Aguilar v. Texas, 378 U.S. 108, 114, 84 S.Ct. 1509, 12 L.Ed.2d 723 (1964), provides that when the police rely solely upon an informant’s tip as the basis for making an arrest or seizure, the court hearing the pretrial suppression motion must make two distinct findings in order to uphold the police action: (1) that the informant had direct knowledge of the information which he conveyed to the authorities, i. e., that the informant’s own perceptions led him to believe that criminal activity was occurring, and (2) that the informant had sufficient veracity so that the police acted reasonably in giving credence to his tip. The so-called veracity prong may be satisfied by the prosecution showing the judicial officer that either (a) the informant had a history of giving accurate information, or (b) the information he gave on this particular occasion, without regard to the informant’s accuracy in the past, had special indicia of reliability (e. g., where the police provide the informant — either by threat or promise of reward — with the incentive to tell the truth. United States v. Carter, 162 U.S.App.D.C. 132, 134, 498 F.2d 83, 85 (1974).) The precise language of Aguilar which dealt with an informant’s tip about narcotics is:
[T]he magistrate must be informed of some of the underlying circumstances from which the informant concluded that the narcotics were where he claimed they were, and some of the underlying circumstances from which the officer concluded that the informant, whose identity need not be disclosed, was “credible” or his information “reliable.” [378 U.S. at 114, 84 S.Ct. at 1514; citation omitted.]2
*1093The record reflects that in the early evening of February 9, 1977, Sergeant Lawrence Ware of the Metropolitan Police Department received a telephone call from an informant who had previously given him information.3 Sergeant Ware testified that:
Source stated to me that there was a negro female, approximately 5'6", ISO pounds, medium-brown skin, that she had on a gold hat, wearing sunglasses, she had a brown jacket on with plaid front, that she had on red pants and bedroom shoes and that she was selling Bam [Pre-ludin] and Dee [Dilaudid] from a small change purse, and that she was inside [a] store, on the corner of 10th and 0 Streets, N.W.

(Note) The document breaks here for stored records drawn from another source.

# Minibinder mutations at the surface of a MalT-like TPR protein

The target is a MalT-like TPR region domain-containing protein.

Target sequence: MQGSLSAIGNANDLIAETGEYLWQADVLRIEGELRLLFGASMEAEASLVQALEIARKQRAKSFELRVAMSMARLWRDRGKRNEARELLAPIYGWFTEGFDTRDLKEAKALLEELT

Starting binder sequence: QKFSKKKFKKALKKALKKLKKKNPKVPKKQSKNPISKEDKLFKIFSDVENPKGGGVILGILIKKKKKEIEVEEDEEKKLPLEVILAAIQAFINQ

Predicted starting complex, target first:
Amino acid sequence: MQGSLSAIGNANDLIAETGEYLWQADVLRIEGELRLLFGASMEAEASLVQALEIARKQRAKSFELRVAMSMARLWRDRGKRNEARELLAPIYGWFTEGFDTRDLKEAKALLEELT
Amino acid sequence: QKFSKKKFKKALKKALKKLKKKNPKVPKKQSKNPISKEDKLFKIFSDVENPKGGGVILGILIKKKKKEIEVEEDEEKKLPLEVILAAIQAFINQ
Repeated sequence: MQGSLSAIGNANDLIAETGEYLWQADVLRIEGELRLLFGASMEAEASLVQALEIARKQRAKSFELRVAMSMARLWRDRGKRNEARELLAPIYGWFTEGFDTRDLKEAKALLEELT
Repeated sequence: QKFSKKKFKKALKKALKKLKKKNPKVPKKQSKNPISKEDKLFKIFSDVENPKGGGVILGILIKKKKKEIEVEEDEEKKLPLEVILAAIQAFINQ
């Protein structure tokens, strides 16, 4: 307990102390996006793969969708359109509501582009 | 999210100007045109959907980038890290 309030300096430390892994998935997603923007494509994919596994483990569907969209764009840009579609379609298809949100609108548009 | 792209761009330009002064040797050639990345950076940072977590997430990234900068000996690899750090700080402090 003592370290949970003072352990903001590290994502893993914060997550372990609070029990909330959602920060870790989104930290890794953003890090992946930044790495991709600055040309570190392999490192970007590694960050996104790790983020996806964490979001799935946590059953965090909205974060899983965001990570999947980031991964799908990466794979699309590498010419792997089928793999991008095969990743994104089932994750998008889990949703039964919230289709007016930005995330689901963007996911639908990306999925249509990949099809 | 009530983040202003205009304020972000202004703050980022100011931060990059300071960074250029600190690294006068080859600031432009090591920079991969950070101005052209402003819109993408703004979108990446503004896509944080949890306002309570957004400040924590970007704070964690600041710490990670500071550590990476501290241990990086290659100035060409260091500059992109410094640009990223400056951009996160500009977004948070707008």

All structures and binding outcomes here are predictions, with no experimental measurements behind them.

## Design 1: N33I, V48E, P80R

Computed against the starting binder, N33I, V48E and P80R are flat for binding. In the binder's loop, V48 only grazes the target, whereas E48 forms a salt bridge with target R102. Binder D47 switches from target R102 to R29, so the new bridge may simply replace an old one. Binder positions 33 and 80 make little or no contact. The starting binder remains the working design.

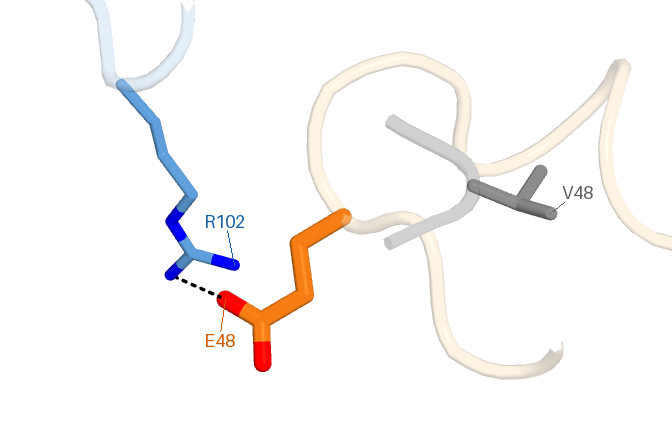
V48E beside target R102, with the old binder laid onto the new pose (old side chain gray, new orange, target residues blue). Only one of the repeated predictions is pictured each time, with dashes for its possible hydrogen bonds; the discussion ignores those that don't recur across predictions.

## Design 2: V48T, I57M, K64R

The informant indicated that he had seen the woman sell pills from her purse “shortly before” he called. Immediately, Sergeant Ware radioed the description and location of the woman to Officers Clarence J. Thomas and Wynn Mitchell, who proceeded to a carry-out restaurant at 11th and 0 Streets, and saw there a black woman matching the clothing description contained in the tip. Officer Thomas described what happened next:
I responded directly to that subject fitting the description. I called her over to the side, identified myself, and I asked her what was in the change purse. She had a brown, small change purse in her hand. I looked in the change purse, and there were four pink tablets with marking BI-62 on same. I then identified the tablets as Preludin tablets, from prior narcotics experience. Subject was then placed under arrest.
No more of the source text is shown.